Well put. I don't possess the skills of the great "handymen" of generations past, but I get by in my job as an artificer here at the college, creating 18th/19th century scientific apparatus (both direct copies and concept pieces) for our labs. (Our curriculum is pretty archaic, based on the Great Works of Western Civilization.) They think I'm a god/magician because I can create this stuff, and often have to make the tools to do it with. What's neat though, is some students come to me to learn some of this stuff on their own time. Being young hip products of liberal urban environments, it amazes me that some of them are even aware of our "archaic" crafts, and secondly want to learn a bit of it for their own edification. (One kid had never held a gun in his life and after hearing me talk of it while working with me in the shop asked if he could go along skeet shooting sometime.
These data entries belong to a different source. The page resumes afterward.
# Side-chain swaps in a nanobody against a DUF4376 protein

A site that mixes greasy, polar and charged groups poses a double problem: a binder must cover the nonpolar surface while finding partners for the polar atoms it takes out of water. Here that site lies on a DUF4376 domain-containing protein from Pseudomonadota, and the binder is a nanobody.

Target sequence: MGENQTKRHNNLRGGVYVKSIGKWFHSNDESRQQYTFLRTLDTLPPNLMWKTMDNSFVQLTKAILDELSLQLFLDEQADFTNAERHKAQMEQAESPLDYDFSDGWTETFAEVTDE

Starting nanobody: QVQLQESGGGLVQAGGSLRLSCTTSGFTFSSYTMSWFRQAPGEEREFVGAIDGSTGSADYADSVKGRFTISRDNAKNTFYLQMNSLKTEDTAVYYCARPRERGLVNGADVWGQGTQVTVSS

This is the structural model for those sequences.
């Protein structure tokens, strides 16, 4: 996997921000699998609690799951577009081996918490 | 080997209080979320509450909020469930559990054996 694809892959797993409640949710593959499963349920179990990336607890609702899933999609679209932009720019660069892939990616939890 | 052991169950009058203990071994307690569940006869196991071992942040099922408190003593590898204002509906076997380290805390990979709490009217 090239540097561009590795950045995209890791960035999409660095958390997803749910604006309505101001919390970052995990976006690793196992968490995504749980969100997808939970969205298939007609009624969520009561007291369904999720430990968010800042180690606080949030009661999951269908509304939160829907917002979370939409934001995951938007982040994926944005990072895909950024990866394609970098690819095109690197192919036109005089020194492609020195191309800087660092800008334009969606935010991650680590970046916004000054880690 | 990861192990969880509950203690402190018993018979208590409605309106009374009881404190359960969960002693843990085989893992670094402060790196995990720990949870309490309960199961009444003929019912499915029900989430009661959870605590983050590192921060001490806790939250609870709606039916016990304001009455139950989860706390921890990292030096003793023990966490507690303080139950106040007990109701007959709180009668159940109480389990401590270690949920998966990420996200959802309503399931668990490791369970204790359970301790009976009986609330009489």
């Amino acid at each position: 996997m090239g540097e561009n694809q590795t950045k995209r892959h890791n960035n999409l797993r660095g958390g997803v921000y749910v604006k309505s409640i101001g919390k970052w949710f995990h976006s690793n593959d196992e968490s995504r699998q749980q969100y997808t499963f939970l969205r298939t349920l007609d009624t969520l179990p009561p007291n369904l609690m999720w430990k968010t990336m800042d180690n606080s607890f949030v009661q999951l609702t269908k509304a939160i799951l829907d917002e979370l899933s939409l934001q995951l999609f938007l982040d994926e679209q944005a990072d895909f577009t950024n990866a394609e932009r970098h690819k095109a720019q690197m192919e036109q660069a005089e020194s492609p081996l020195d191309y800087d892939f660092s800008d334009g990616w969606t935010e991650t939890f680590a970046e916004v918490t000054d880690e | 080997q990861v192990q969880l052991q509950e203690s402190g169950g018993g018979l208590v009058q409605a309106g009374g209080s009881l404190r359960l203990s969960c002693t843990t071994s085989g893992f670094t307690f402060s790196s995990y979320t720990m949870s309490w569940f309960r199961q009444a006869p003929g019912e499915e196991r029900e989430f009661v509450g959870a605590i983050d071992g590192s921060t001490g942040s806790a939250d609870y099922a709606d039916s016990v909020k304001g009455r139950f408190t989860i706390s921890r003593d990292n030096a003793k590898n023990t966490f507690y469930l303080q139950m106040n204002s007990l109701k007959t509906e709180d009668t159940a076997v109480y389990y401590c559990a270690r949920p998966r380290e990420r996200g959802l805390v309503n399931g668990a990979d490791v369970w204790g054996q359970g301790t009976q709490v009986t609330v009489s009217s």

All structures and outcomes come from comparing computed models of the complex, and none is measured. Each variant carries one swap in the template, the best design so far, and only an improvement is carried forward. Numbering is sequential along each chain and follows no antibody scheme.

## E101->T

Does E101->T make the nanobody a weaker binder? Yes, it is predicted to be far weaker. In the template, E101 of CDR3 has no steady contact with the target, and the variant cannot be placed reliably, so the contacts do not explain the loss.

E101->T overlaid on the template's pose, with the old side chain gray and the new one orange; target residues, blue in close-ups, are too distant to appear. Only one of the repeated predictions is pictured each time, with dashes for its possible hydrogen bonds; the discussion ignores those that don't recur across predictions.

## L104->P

Four years after graduating he now owns three shotguns and drives 30 miles every Saturday to shoot.) We owe it to the future of our hobby to not be too chary with our help/knowledge.

I'm fortunate in having the contents of my dad and gramp's shops (both machinists, professionally and recreationally) to include a lot of dusty hunks of various "old fashioned" tool steels- O-1, W-1, and S-1 (Bearcat), etc.- and a shelf full of bronze round stock which I'm steadily whittling down into small cannon barrels.